Kaelan turned. "Dogs?"

"There are four in the kennels. She has opinions about which people they choose." He paused. "Apparently they will tell her something about you that she can’t determine herself."

"What happens if they don’t like me?"

Ryn looked at him with an expression that might, in a different face, have been the precursor to a smile. "Then you will be the first person in thirty years of her family’s history that Kira’s dogs didn’t like."

He turned and walked back toward the main door.

Kaelan stood at the pump.

After a moment, Darok emerged from the direction of the kitchen with bread and appeared beside him. He handed some over without comment.

"I saw the match," Darok said.

"I know."

Darok chewed for a moment. "What did Ryn say?"

"That there is always one."

Darok looked at the training yard. "Is Ithaan the one?"

"I don’t think so." Kaelan looked at the bread. "But I’m watching."

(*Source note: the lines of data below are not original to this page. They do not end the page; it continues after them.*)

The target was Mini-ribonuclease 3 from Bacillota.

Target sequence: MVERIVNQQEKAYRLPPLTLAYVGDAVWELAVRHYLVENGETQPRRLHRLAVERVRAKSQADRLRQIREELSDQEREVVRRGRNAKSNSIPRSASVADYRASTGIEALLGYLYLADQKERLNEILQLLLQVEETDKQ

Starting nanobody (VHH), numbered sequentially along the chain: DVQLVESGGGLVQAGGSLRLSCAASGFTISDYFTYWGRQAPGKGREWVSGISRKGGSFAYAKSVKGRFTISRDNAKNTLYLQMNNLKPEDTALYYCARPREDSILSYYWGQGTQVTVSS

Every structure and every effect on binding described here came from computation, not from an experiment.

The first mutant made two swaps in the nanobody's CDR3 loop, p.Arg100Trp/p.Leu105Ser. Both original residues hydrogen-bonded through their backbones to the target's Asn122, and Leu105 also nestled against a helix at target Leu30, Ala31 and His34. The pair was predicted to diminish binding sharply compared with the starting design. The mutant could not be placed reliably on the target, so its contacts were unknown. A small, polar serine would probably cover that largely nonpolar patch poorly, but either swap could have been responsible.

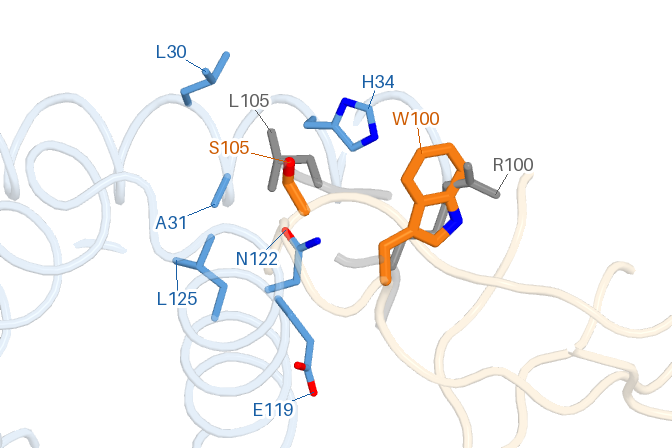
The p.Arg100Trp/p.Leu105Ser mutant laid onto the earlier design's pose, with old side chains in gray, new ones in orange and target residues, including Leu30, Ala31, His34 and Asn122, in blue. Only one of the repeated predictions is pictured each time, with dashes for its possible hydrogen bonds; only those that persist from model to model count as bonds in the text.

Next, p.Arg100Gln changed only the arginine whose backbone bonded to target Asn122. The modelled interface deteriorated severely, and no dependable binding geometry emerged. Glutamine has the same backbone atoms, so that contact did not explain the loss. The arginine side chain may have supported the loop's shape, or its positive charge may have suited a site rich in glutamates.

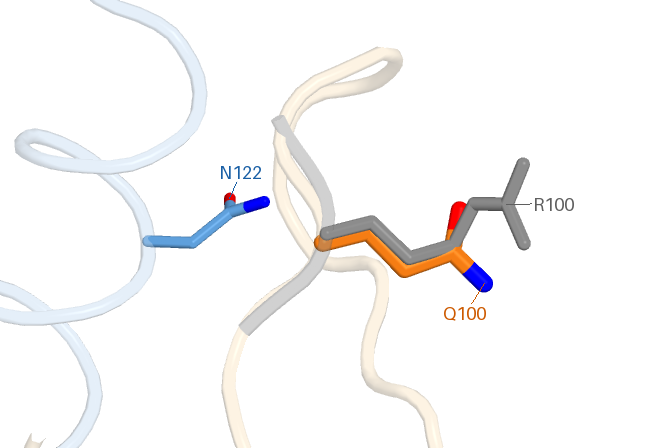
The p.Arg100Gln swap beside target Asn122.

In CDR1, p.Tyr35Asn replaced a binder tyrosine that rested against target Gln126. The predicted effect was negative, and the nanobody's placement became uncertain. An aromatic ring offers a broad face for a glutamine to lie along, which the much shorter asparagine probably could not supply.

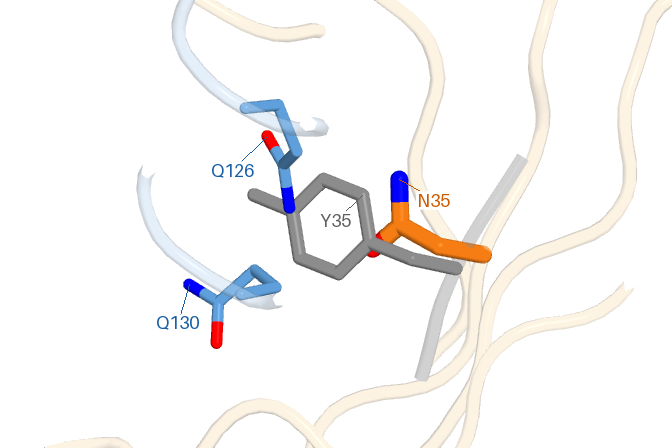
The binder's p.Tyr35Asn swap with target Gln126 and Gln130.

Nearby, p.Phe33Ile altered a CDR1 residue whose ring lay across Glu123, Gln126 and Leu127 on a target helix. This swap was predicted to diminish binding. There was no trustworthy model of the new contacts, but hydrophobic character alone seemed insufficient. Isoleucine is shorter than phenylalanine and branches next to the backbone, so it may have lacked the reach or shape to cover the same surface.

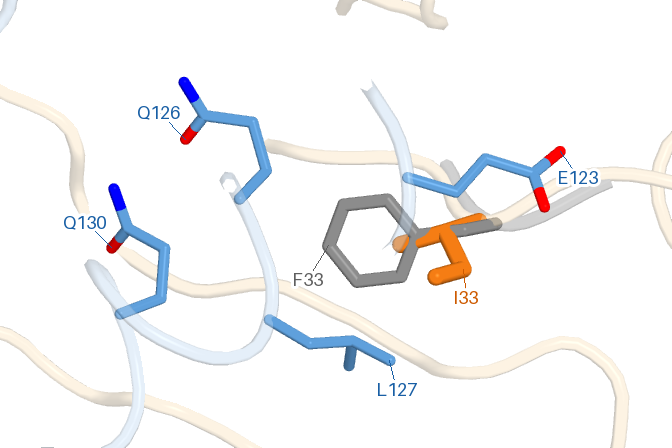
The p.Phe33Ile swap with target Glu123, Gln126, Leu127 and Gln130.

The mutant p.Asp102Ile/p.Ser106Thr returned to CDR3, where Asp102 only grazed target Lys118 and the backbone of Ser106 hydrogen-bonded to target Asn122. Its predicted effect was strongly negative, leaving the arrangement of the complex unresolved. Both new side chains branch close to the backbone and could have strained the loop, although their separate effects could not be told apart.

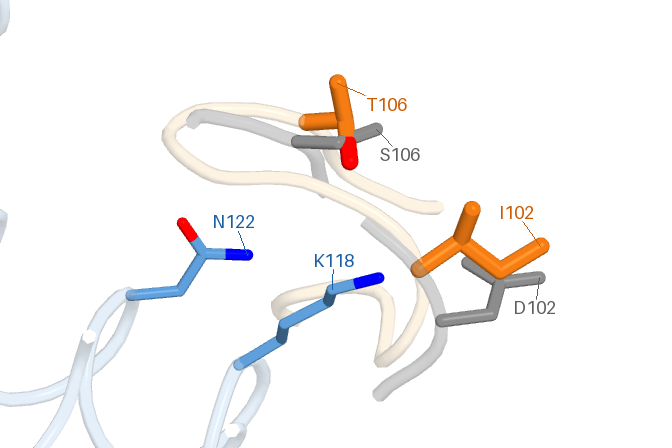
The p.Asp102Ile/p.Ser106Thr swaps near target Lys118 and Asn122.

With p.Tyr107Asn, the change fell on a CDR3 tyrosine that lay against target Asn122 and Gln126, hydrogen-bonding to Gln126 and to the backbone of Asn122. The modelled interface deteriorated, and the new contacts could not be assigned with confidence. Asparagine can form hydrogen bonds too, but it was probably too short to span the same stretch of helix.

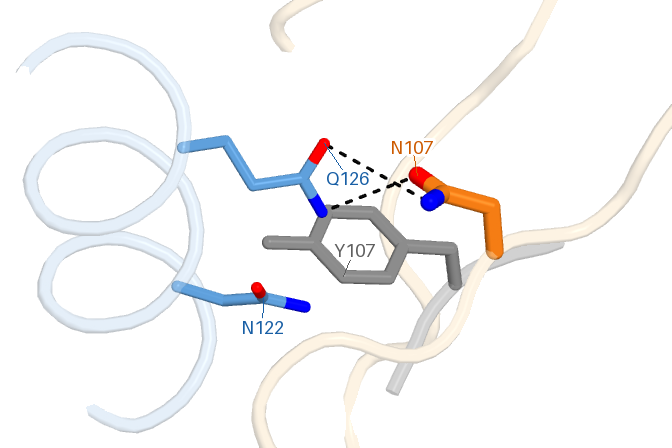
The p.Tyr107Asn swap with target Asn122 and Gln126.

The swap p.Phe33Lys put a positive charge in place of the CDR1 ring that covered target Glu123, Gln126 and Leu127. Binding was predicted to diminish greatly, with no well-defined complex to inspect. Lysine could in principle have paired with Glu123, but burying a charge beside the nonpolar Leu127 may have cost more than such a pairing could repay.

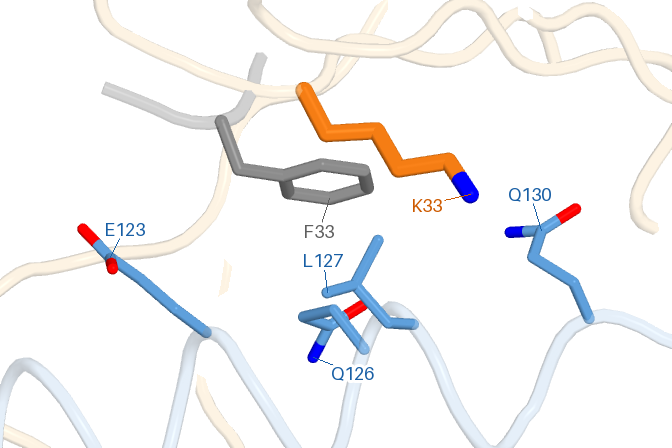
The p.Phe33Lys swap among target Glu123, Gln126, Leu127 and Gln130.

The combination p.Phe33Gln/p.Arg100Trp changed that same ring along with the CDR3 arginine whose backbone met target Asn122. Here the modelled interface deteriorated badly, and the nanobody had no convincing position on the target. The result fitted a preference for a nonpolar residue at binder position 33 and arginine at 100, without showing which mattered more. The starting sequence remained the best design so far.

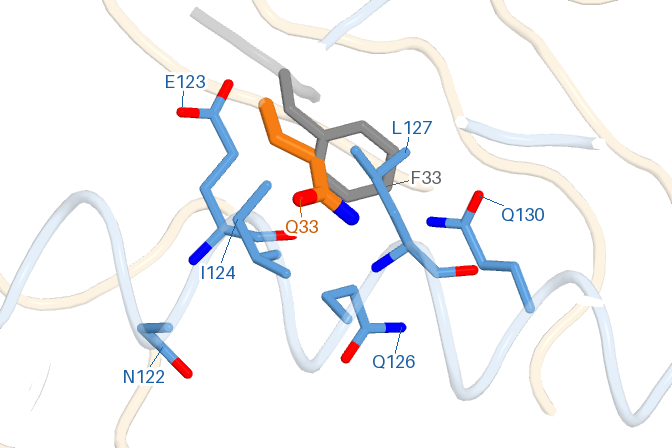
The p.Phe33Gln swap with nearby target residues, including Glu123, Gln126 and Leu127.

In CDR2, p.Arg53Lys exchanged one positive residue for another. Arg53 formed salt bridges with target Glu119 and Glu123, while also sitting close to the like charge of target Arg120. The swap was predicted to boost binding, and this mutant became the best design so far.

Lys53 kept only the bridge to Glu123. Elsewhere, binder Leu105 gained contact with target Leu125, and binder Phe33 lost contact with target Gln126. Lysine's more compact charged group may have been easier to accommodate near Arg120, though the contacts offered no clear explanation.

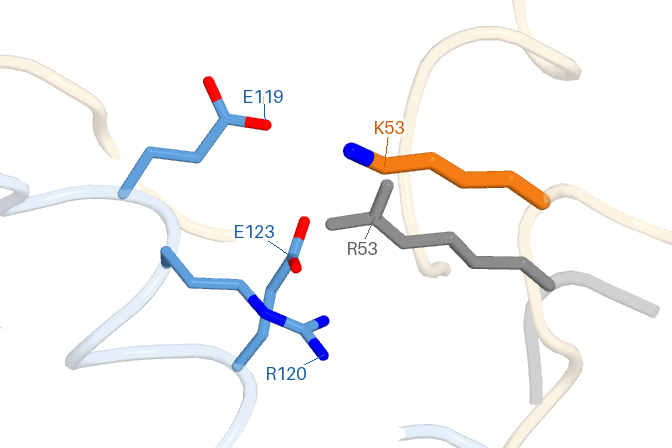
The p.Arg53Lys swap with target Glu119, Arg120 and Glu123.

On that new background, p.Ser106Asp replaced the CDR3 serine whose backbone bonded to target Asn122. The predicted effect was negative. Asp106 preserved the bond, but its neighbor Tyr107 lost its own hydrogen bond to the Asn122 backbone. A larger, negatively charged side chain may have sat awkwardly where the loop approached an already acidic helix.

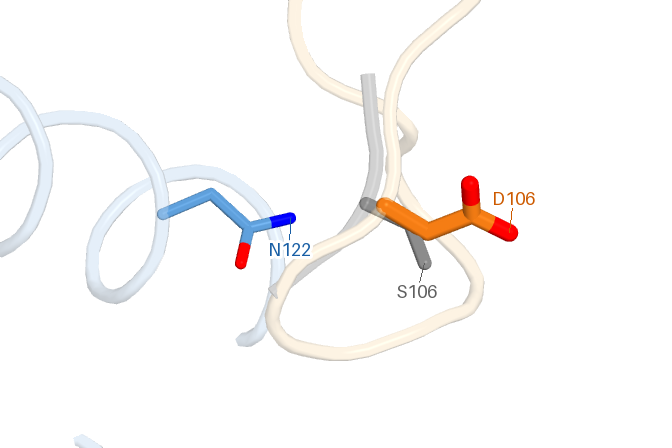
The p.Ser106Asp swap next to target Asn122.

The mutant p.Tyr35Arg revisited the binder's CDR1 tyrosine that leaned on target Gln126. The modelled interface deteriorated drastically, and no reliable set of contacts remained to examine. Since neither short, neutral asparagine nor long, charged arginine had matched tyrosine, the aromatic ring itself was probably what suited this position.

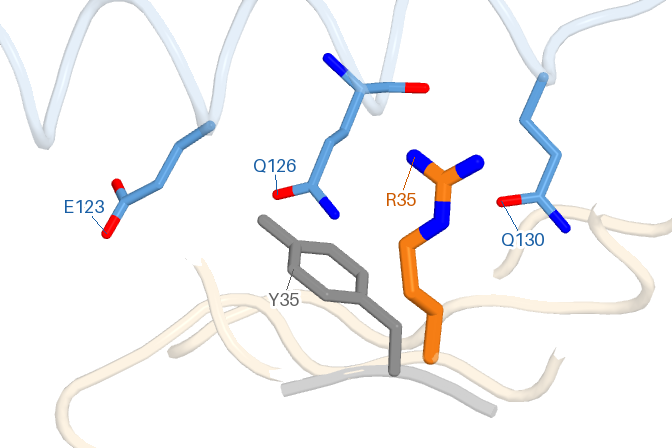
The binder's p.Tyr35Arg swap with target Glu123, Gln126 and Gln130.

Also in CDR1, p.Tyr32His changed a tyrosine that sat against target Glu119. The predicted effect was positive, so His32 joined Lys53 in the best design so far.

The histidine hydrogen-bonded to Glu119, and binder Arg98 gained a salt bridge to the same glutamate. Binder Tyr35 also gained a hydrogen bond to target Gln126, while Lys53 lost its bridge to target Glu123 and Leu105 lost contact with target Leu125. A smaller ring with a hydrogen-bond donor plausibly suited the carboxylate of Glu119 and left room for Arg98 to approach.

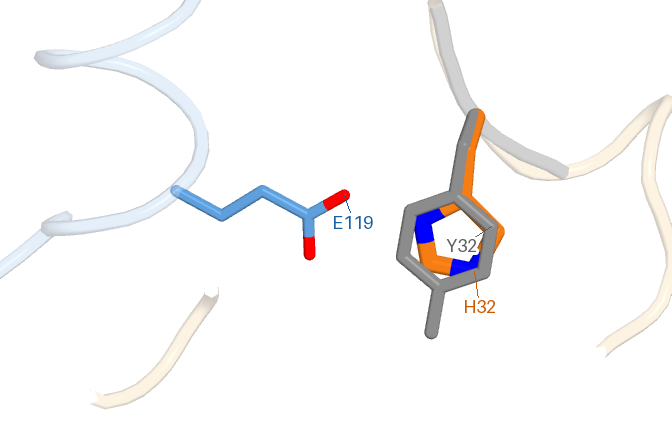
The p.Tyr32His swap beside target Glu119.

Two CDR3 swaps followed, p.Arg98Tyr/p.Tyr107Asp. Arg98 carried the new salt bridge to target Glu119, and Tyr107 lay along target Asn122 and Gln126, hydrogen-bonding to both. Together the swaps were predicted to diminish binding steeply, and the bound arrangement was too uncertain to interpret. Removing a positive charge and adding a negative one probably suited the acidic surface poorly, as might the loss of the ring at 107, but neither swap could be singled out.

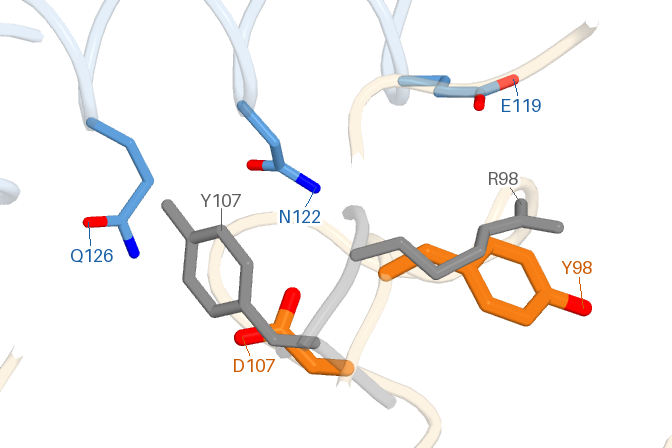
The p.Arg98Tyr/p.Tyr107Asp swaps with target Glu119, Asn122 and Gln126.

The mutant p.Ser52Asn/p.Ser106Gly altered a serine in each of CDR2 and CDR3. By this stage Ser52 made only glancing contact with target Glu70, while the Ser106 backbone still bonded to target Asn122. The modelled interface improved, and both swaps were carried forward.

They ate in comfortable silence for a while. The castle went about its morning around them — the sounds of a working household, the horses in the stable, the distant voice of someone giving instruction in the kitchen yard. The snow had stopped overnight and the courtyard stones were clear, pale and clean in the flat winter light.

The doors at the east end of the courtyard opened.

Mara came through them, walking toward the training yard with a practice sword and the expression of someone who had finished her other obligations and had allocated this time for a specific purpose. She didn’t look at Kaelan.

But she positioned herself in the yard at exactly the angle that would be visible from the pump.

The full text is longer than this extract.